TASK REQUIREMENTS: Skip the pictures. Output only the lines below starting at the line with "## Mutant 3: V42I" and ending at the line with "Consider binder Arg71", both ends included, exactly as they are.

EXTRACTED INFORMATION:
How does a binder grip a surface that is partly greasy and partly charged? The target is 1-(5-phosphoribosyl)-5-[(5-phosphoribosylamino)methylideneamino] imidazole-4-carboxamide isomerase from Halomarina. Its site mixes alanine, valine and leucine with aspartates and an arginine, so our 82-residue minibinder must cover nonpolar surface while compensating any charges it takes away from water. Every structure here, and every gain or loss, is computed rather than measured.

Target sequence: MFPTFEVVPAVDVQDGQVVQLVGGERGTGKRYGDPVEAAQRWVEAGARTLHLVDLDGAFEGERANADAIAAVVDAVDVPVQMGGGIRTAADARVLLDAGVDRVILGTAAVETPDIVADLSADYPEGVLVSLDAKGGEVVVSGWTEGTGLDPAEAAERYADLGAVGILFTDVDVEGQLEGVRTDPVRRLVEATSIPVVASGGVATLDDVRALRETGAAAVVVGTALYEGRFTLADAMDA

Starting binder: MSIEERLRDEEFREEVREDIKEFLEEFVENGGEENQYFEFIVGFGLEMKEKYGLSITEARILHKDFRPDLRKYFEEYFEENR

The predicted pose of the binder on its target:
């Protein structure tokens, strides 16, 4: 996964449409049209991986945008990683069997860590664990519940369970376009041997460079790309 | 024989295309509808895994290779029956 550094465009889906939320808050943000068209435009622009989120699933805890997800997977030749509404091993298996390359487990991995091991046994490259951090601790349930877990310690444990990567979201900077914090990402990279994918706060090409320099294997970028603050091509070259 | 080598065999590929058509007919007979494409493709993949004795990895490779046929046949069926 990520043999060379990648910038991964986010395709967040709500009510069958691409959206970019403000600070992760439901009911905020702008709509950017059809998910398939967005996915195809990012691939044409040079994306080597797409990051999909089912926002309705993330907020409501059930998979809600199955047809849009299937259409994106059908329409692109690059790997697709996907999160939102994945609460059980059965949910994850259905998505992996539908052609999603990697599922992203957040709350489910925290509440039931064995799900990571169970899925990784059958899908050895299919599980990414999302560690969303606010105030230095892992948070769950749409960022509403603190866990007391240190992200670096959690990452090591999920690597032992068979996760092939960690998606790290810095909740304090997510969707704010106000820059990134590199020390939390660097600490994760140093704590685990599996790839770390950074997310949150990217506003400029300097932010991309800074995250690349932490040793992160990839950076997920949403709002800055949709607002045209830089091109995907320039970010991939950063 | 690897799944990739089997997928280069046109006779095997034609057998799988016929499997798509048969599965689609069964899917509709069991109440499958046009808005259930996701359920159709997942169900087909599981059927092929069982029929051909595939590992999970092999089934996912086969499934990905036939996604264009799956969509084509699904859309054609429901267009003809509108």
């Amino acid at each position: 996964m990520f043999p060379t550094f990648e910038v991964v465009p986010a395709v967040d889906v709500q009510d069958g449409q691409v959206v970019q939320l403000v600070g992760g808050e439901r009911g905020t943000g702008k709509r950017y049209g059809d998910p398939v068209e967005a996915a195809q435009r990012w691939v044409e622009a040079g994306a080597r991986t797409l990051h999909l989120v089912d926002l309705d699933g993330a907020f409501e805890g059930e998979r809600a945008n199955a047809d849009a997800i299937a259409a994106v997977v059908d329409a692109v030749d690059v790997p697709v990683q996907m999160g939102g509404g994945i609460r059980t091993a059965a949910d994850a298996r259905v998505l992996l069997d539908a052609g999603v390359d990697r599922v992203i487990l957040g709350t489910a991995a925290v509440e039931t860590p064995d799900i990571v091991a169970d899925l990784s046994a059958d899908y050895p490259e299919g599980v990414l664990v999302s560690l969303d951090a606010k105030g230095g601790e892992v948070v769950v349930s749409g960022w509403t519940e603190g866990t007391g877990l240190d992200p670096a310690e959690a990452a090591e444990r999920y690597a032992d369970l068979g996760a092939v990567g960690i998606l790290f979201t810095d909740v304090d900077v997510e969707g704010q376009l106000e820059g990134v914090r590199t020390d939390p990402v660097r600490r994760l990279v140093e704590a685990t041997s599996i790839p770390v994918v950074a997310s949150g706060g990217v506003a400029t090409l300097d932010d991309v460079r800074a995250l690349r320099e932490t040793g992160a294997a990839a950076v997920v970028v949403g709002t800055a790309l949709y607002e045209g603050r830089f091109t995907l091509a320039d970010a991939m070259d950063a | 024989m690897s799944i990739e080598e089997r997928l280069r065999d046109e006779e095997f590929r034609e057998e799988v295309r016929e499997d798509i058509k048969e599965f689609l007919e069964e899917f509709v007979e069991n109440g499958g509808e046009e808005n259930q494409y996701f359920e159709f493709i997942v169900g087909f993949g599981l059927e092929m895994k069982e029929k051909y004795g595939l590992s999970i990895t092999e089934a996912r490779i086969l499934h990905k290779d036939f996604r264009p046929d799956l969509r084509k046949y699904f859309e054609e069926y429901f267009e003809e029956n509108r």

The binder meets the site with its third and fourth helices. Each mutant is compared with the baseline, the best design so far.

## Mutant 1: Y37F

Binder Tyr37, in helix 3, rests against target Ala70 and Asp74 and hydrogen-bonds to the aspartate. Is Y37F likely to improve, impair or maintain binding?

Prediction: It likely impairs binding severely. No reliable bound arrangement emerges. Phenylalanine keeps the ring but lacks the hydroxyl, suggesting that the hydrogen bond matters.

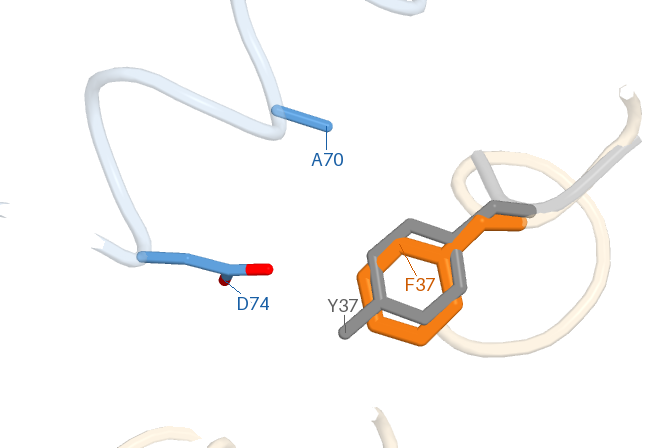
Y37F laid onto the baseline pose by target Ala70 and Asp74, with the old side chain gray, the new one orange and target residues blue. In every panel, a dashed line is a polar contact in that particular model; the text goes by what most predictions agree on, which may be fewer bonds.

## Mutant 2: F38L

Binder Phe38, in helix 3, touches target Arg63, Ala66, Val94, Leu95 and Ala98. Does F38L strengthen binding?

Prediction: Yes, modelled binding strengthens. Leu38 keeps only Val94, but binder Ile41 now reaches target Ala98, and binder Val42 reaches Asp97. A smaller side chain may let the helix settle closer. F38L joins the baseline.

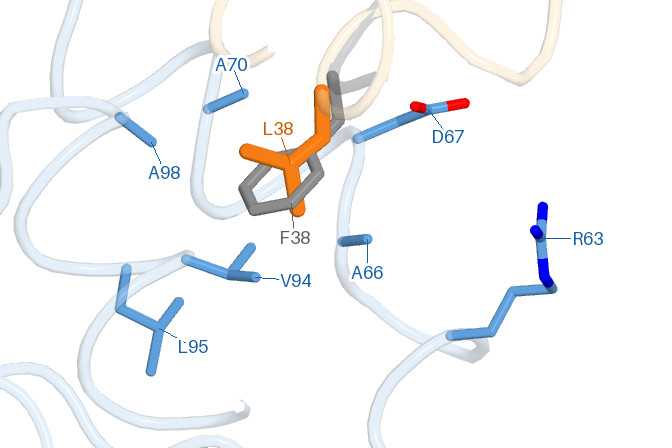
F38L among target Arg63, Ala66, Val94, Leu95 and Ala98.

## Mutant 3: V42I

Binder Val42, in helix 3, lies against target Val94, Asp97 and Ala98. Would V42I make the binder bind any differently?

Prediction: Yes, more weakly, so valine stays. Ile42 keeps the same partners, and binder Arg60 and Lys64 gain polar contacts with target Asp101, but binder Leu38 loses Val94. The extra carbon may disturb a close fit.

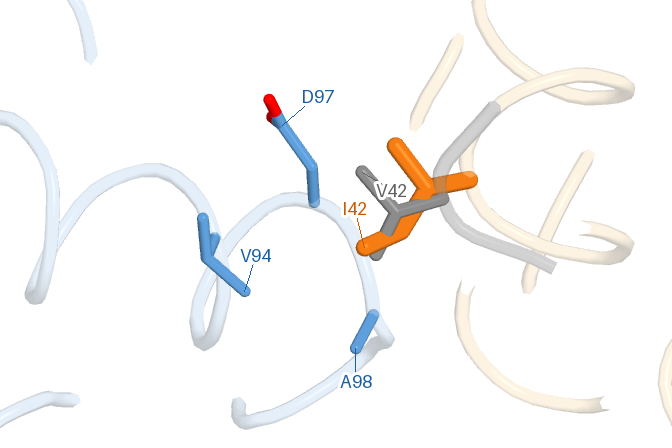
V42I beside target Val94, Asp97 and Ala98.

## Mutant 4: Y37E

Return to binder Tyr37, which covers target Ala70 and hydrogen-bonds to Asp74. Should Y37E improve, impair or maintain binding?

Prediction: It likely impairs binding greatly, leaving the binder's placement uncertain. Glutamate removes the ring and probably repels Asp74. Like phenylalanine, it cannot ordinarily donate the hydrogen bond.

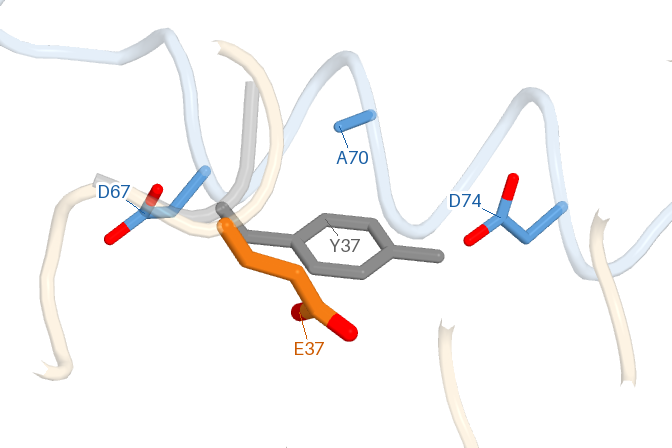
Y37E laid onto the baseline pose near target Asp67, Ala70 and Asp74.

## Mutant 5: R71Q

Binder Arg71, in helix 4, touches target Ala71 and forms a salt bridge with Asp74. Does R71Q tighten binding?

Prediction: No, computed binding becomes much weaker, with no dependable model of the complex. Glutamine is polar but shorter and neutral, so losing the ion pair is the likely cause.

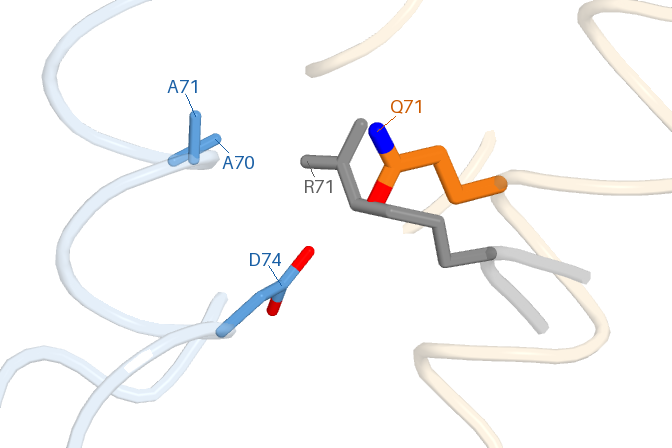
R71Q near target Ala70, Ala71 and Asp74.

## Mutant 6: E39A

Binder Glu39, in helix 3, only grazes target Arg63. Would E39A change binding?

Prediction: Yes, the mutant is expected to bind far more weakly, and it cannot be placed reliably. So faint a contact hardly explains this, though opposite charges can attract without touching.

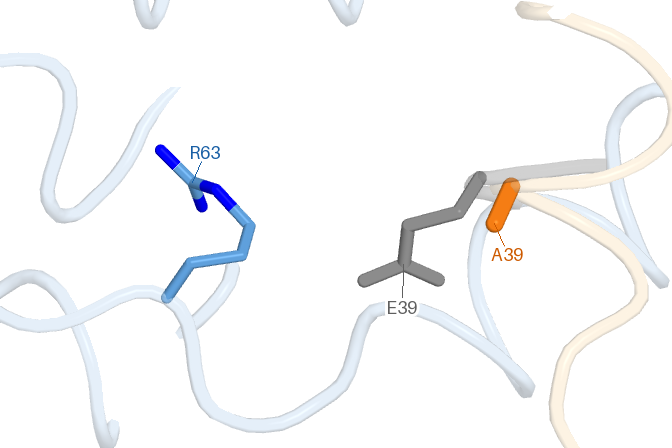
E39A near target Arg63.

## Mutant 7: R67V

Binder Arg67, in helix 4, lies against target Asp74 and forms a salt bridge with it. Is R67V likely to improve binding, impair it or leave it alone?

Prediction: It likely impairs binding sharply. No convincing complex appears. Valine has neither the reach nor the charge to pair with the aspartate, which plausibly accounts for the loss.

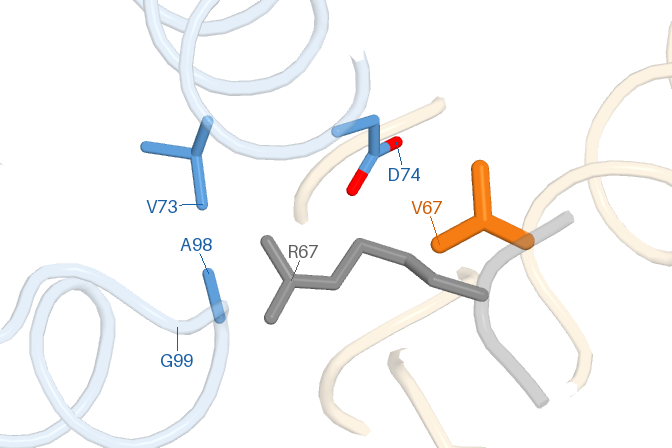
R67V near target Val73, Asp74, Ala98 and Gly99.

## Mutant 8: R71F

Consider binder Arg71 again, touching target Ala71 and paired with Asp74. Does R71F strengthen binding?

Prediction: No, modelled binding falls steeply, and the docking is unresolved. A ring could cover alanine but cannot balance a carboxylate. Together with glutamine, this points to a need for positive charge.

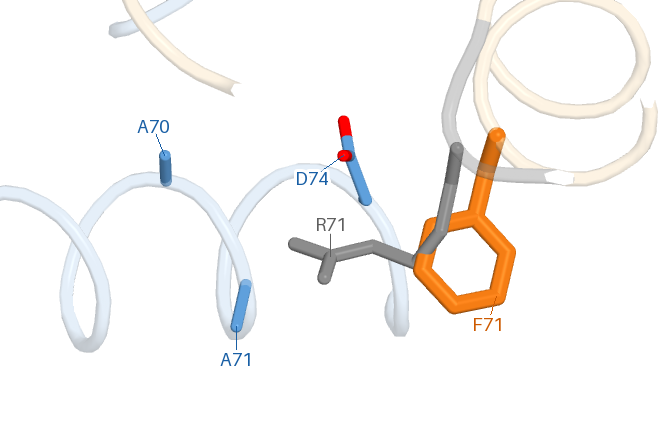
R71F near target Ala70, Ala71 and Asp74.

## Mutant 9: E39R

RESULT FOR THIS TASK:
## Mutant 3: V42I

Binder Val42, in helix 3, lies against target Val94, Asp97 and Ala98. Would V42I make the binder bind any differently?

Prediction: Yes, more weakly, so valine stays. Ile42 keeps the same partners, and binder Arg60 and Lys64 gain polar contacts with target Asp101, but binder Leu38 loses Val94. The extra carbon may disturb a close fit.

V42I beside target Val94, Asp97 and Ala98.

## Mutant 4: Y37E

Return to binder Tyr37, which covers target Ala70 and hydrogen-bonds to Asp74. Should Y37E improve, impair or maintain binding?

Prediction: It likely impairs binding greatly, leaving the binder's placement uncertain. Glutamate removes the ring and probably repels Asp74. Like phenylalanine, it cannot ordinarily donate the hydrogen bond.

Y37E laid onto the baseline pose near target Asp67, Ala70 and Asp74.

## Mutant 5: R71Q

Binder Arg71, in helix 4, touches target Ala71 and forms a salt bridge with Asp74. Does R71Q tighten binding?

Prediction: No, computed binding becomes much weaker, with no dependable model of the complex. Glutamine is polar but shorter and neutral, so losing the ion pair is the likely cause.

R71Q near target Ala70, Ala71 and Asp74.

## Mutant 6: E39A

Binder Glu39, in helix 3, only grazes target Arg63. Would E39A change binding?

Prediction: Yes, the mutant is expected to bind far more weakly, and it cannot be placed reliably. So faint a contact hardly explains this, though opposite charges can attract without touching.

E39A near target Arg63.

## Mutant 7: R67V

Binder Arg67, in helix 4, lies against target Asp74 and forms a salt bridge with it. Is R67V likely to improve binding, impair it or leave it alone?

Prediction: It likely impairs binding sharply. No convincing complex appears. Valine has neither the reach nor the charge to pair with the aspartate, which plausibly accounts for the loss.

R67V near target Val73, Asp74, Ala98 and Gly99.

## Mutant 8: R71F

Consider binder Arg71 again, touching target Ala71 and paired with Asp74. Does R71F strengthen binding?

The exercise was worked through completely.